[Records from a collection]
########################################
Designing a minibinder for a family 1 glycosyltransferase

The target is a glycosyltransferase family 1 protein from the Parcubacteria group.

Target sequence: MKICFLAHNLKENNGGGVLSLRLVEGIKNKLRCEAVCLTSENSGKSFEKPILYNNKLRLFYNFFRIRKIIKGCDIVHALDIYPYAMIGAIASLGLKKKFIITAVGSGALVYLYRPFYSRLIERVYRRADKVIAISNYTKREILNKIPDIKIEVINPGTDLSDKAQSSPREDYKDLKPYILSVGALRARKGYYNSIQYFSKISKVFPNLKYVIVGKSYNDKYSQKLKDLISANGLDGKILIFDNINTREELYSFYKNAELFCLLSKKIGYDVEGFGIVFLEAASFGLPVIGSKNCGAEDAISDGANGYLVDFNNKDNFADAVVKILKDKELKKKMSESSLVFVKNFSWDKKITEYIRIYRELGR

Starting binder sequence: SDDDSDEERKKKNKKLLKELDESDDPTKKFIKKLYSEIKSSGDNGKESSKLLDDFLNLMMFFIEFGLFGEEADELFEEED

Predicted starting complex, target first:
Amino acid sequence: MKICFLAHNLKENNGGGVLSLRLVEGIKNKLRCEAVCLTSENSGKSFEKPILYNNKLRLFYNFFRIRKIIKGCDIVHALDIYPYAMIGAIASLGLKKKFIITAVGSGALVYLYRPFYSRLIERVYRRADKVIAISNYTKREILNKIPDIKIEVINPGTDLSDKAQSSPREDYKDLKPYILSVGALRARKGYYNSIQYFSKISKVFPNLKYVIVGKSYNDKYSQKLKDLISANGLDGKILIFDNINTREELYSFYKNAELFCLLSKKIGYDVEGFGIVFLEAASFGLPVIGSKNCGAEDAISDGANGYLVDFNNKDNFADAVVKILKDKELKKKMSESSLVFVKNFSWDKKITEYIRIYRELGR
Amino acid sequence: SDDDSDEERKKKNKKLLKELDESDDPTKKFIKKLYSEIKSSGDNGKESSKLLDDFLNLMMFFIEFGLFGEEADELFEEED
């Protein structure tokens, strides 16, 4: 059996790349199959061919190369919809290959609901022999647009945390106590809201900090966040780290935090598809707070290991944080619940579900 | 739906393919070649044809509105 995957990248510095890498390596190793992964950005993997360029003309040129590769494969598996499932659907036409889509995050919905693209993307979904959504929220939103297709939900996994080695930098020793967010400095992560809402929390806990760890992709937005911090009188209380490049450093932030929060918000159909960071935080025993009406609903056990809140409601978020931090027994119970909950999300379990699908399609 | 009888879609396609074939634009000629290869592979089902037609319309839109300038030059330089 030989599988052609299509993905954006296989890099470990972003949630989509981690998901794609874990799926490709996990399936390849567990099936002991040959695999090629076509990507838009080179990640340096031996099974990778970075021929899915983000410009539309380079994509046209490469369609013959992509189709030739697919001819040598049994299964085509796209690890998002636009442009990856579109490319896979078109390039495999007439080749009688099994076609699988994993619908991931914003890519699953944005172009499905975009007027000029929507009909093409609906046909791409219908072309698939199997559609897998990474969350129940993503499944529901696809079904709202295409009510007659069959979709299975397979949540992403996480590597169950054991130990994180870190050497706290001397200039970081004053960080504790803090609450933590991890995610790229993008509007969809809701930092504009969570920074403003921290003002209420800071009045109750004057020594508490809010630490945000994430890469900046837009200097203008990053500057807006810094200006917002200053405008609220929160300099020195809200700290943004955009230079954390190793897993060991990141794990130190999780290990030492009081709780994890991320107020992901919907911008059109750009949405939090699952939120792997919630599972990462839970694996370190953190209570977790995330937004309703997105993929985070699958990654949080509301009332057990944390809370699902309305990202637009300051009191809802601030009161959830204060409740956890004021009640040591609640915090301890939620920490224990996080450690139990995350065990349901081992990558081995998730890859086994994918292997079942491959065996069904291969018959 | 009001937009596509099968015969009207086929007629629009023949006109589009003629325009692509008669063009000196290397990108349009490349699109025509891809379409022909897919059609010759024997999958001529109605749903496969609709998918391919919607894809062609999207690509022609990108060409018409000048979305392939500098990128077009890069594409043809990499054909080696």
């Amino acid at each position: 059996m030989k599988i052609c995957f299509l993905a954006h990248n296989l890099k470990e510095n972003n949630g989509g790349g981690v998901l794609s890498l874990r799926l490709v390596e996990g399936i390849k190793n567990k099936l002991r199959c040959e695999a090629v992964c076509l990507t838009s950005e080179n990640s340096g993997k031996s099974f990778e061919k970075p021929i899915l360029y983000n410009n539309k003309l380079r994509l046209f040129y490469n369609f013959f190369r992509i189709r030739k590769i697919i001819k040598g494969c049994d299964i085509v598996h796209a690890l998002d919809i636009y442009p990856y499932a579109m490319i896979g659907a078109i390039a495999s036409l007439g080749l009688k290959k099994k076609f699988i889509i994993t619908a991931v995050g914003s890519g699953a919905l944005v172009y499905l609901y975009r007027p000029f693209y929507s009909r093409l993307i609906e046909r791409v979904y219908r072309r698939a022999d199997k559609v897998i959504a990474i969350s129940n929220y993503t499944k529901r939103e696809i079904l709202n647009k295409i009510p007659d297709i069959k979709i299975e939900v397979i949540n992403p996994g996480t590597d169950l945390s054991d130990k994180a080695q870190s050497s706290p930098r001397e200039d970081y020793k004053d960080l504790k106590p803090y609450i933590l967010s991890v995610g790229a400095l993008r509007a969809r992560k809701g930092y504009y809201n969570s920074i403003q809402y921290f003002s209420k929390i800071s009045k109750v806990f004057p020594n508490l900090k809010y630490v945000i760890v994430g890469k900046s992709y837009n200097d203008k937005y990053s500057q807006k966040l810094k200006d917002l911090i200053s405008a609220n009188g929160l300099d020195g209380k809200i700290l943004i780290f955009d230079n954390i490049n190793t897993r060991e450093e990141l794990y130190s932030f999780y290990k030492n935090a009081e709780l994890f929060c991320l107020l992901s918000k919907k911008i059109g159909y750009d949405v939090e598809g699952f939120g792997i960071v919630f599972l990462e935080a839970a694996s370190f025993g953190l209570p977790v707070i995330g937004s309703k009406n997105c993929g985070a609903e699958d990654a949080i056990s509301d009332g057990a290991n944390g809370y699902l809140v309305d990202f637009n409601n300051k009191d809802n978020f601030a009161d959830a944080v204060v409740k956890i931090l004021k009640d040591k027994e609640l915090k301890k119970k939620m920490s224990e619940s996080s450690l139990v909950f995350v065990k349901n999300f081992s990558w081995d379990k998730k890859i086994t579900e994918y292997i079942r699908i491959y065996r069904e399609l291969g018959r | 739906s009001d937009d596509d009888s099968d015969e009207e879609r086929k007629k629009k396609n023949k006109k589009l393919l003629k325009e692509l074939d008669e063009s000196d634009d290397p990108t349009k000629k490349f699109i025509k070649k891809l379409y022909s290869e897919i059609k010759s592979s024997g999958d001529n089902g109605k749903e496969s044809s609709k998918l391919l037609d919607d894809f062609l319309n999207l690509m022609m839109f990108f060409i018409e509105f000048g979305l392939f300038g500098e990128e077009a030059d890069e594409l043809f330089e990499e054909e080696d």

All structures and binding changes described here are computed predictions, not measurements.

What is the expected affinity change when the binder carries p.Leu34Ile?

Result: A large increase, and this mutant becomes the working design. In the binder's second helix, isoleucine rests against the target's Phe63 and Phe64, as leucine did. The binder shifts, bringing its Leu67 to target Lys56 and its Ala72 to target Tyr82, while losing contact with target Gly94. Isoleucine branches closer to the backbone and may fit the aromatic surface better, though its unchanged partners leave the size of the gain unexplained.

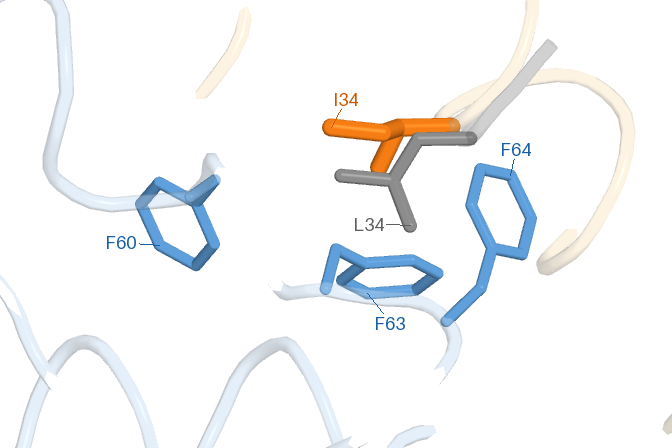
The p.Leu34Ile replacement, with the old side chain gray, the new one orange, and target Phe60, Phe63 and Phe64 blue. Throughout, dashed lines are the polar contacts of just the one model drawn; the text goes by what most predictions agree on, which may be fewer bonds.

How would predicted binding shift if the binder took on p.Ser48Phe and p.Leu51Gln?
########################################
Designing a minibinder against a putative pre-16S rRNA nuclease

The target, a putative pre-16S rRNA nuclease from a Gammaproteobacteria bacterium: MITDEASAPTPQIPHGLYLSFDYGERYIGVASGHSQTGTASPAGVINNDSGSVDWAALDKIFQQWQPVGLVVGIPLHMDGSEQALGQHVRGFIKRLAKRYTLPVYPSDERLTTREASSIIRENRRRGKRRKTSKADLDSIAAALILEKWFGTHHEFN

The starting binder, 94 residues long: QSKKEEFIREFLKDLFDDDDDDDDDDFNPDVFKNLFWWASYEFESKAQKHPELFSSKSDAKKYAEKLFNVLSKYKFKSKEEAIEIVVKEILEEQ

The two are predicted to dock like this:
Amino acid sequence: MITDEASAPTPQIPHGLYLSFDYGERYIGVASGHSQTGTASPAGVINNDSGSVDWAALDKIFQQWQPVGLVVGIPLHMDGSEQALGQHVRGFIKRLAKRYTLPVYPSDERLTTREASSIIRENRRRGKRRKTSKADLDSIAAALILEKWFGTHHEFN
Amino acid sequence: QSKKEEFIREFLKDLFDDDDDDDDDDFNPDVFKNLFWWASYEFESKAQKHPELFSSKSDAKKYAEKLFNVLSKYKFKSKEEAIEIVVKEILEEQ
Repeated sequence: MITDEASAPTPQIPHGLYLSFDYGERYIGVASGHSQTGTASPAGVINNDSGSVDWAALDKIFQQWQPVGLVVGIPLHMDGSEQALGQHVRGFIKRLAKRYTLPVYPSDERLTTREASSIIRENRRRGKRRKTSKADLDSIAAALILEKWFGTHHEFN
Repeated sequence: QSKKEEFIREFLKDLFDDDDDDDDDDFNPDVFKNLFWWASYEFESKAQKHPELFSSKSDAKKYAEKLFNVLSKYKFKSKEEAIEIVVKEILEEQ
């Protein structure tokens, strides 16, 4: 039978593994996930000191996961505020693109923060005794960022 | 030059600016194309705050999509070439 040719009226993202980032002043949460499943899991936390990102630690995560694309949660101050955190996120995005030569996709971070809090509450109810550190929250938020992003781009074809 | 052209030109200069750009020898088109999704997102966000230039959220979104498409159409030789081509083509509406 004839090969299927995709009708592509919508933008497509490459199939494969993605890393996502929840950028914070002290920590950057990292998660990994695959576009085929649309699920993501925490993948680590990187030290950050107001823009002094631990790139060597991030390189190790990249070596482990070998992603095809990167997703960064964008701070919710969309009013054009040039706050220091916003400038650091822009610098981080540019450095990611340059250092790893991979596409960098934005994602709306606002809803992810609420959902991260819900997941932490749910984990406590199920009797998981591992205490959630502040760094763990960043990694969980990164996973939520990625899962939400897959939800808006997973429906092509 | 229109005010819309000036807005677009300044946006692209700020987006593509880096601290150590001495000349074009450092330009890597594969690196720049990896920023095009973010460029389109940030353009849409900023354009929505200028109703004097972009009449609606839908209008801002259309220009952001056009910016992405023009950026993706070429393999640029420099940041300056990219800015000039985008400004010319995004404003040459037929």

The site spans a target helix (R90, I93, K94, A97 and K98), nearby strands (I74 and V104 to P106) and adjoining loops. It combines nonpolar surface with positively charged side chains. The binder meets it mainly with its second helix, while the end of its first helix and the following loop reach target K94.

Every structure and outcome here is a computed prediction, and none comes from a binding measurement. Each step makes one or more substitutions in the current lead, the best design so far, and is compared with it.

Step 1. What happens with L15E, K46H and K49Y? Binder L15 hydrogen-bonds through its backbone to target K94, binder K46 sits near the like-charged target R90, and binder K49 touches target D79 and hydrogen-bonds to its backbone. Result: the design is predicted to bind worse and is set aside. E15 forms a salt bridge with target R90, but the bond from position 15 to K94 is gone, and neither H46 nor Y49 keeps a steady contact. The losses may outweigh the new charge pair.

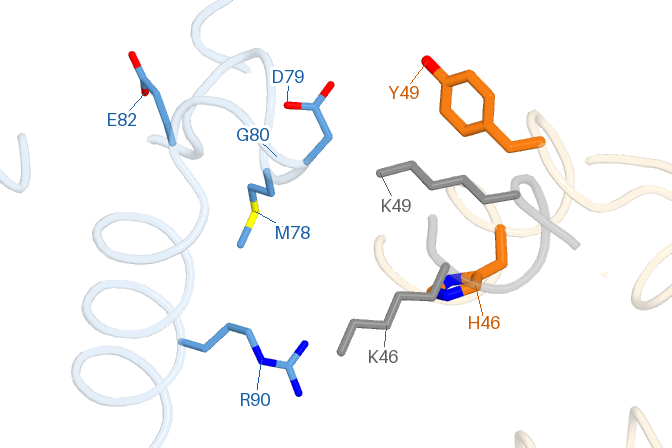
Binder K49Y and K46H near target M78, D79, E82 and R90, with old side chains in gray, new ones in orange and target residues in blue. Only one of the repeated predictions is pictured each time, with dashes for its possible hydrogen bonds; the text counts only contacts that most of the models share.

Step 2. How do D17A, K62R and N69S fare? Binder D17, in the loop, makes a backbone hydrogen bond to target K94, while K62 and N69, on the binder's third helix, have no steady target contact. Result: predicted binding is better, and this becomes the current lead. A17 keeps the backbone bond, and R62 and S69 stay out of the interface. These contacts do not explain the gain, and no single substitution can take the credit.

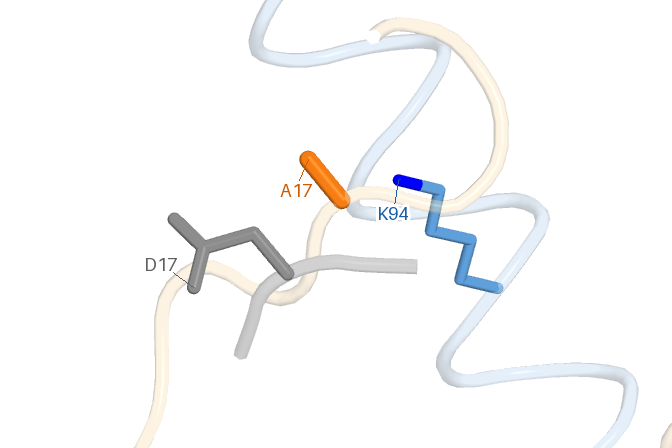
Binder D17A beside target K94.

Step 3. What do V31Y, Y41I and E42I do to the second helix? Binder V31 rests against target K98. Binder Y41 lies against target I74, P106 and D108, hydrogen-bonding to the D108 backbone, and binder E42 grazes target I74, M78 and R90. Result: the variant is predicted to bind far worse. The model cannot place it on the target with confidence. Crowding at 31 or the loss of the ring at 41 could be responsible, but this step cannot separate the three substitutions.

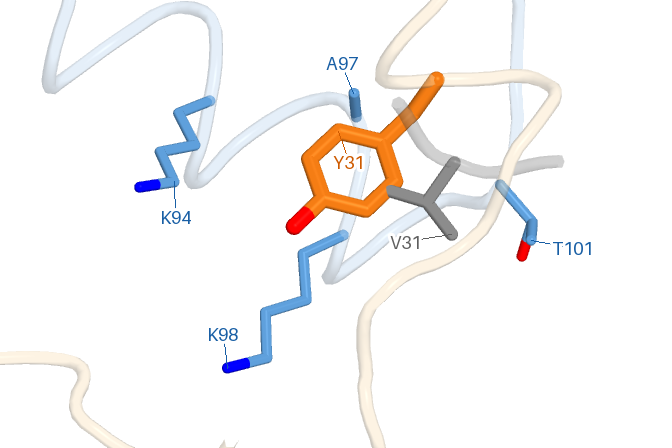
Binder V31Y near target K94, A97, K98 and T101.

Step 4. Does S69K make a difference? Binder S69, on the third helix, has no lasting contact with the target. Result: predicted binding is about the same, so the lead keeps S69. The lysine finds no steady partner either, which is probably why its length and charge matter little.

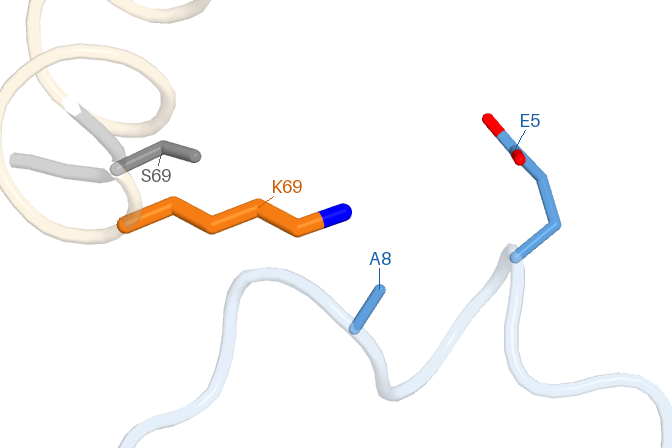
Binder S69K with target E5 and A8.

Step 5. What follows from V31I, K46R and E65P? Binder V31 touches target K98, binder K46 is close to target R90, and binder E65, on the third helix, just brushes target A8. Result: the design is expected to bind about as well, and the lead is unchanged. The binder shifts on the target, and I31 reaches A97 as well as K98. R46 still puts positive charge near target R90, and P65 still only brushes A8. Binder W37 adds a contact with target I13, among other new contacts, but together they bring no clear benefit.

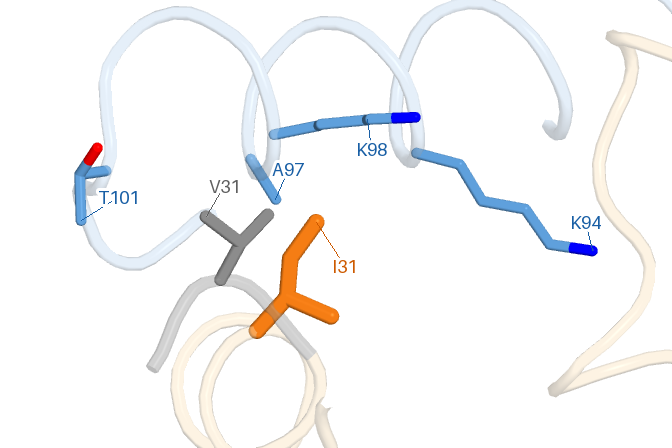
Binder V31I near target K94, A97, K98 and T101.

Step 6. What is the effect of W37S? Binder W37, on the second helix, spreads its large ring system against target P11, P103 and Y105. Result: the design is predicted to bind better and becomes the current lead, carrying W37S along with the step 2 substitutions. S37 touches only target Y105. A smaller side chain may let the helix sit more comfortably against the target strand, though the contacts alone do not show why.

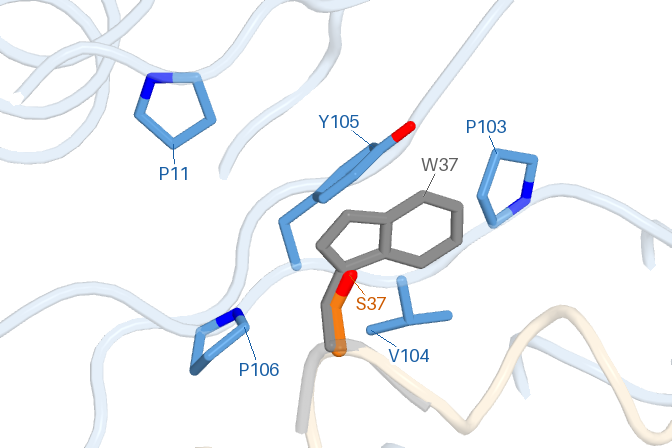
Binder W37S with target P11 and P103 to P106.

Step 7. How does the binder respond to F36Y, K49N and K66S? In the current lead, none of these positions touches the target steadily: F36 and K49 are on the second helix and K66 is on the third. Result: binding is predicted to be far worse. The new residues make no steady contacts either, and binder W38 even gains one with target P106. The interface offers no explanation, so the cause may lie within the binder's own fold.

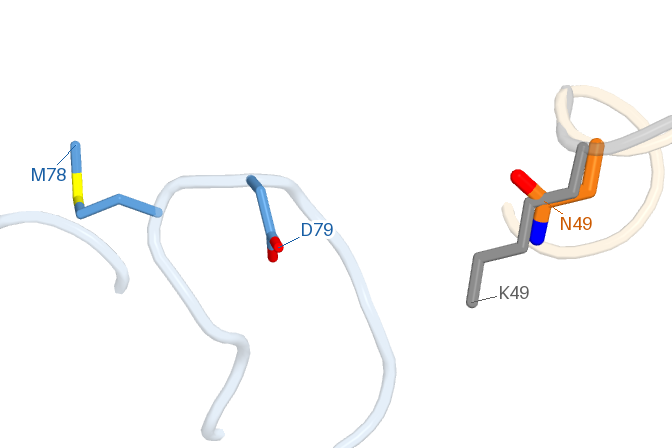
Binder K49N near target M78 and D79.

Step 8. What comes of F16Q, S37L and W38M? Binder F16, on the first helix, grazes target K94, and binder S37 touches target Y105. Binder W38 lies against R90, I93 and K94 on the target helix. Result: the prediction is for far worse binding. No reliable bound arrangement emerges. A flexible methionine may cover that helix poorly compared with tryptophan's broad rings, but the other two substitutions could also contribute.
########################################
Using the entries above, return exactly the lines from the line with "All structures and" to the line with "What is the expected", counting both of those lines.

[TASK SOLUTION]
All structures and binding changes described here are computed predictions, not measurements.

What is the expected affinity change when the binder carries p.Leu34Ile?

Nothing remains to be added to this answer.